▸ **TASK DIRECTIONS**
Please repeat the records below exactly, from the first line through the line containing "A model of the", and nothing more.

*****

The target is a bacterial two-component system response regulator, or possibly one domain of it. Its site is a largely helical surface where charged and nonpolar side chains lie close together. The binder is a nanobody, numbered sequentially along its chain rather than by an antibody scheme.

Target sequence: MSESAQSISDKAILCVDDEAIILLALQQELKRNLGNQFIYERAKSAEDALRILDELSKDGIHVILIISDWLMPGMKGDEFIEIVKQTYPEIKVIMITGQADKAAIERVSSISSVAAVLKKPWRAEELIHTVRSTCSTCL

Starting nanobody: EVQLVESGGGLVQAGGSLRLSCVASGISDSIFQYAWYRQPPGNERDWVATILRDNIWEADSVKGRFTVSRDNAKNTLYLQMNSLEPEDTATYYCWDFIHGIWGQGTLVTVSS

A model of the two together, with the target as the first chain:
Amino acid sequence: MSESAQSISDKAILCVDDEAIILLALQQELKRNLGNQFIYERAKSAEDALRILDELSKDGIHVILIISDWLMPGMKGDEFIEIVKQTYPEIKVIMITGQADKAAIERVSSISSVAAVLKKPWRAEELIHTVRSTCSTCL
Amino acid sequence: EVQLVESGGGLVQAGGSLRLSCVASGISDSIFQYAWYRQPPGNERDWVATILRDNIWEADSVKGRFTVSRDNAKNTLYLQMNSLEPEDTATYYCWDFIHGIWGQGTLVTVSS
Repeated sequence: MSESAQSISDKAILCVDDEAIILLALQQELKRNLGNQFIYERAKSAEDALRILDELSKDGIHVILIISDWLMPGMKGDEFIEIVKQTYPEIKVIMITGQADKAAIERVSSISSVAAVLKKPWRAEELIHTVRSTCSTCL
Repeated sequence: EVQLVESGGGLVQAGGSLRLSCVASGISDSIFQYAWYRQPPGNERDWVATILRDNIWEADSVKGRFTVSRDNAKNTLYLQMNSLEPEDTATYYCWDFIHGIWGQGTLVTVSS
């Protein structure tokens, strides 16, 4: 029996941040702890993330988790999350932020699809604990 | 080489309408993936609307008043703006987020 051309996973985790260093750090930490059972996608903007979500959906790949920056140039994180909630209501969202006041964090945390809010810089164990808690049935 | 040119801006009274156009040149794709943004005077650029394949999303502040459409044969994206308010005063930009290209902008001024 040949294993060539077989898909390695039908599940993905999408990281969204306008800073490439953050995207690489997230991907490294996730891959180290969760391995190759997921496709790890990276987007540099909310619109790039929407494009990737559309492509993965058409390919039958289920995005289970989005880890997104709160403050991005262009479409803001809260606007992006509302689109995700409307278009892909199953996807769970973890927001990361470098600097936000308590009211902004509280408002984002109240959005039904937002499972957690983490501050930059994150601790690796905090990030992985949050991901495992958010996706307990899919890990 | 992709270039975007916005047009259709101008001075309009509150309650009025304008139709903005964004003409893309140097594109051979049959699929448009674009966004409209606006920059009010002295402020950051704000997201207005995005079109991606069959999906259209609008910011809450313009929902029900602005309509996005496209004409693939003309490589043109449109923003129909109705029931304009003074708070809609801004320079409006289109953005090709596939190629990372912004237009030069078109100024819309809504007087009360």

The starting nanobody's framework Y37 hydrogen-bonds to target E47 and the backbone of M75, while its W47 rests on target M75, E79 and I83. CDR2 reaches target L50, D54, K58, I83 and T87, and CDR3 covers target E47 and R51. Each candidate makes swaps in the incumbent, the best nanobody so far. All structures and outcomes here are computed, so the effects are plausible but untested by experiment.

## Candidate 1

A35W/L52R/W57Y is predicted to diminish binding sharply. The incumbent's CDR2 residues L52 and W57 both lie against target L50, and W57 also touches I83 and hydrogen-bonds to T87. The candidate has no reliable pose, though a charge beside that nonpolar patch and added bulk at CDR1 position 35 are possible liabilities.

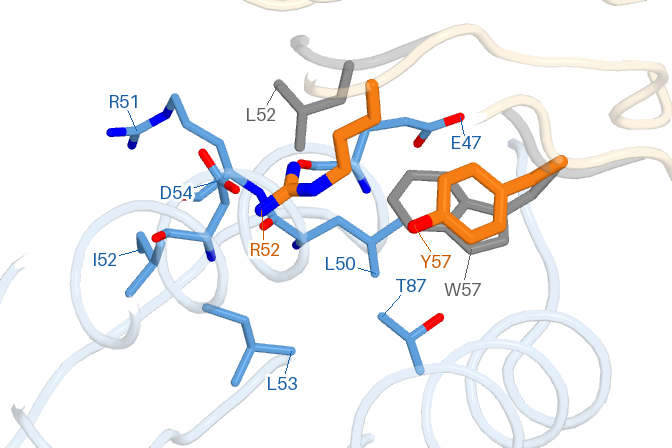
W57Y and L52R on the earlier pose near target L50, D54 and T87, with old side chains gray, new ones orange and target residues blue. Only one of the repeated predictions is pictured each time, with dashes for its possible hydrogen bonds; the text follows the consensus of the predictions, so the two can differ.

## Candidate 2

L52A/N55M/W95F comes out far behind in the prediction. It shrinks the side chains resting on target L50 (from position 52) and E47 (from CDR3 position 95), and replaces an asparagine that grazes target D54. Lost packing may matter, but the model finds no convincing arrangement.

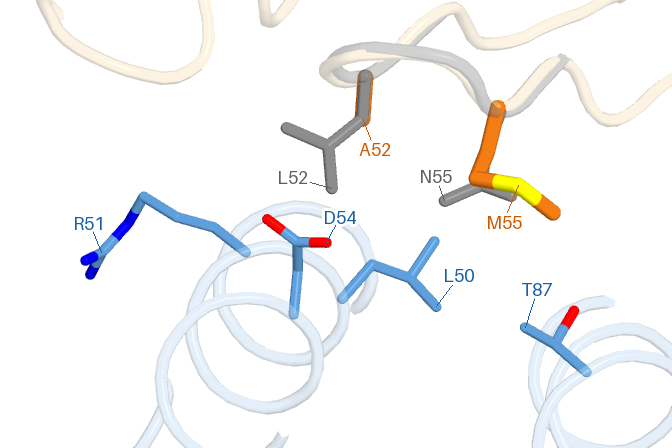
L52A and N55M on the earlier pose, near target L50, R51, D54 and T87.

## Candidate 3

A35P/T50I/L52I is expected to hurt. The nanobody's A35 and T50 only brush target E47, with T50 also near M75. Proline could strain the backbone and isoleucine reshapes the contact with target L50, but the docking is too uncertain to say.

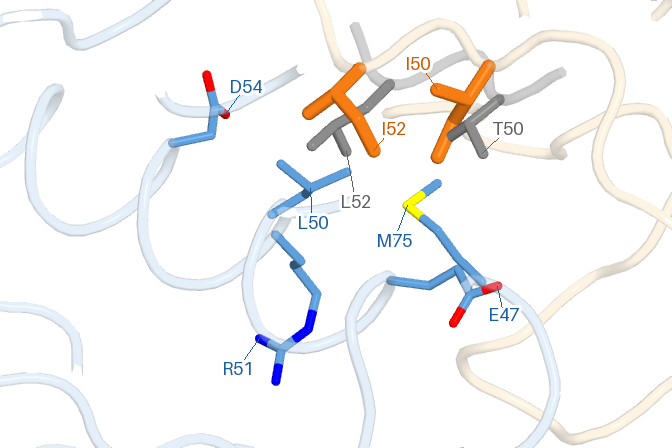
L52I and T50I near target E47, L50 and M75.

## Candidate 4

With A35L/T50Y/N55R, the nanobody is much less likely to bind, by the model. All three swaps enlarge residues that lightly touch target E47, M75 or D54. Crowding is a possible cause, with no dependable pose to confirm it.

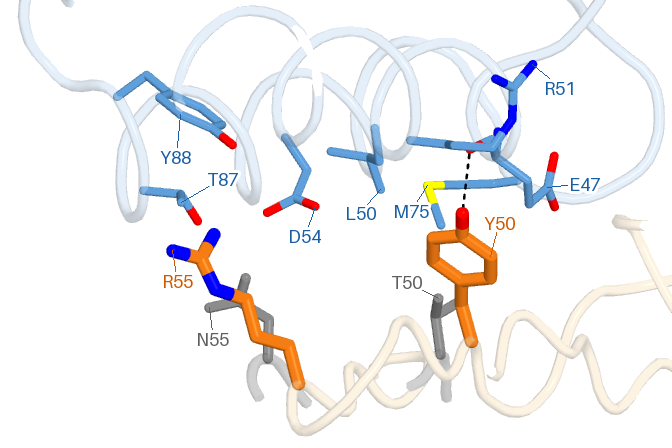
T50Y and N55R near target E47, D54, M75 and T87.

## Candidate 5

*****

▸ **RESULT**
The target is a bacterial two-component system response regulator, or possibly one domain of it. Its site is a largely helical surface where charged and nonpolar side chains lie close together. The binder is a nanobody, numbered sequentially along its chain rather than by an antibody scheme.

Target sequence: MSESAQSISDKAILCVDDEAIILLALQQELKRNLGNQFIYERAKSAEDALRILDELSKDGIHVILIISDWLMPGMKGDEFIEIVKQTYPEIKVIMITGQADKAAIERVSSISSVAAVLKKPWRAEELIHTVRSTCSTCL

Starting nanobody: EVQLVESGGGLVQAGGSLRLSCVASGISDSIFQYAWYRQPPGNERDWVATILRDNIWEADSVKGRFTVSRDNAKNTLYLQMNSLEPEDTATYYCWDFIHGIWGQGTLVTVSS

A model of the two together, with the target as the first chain:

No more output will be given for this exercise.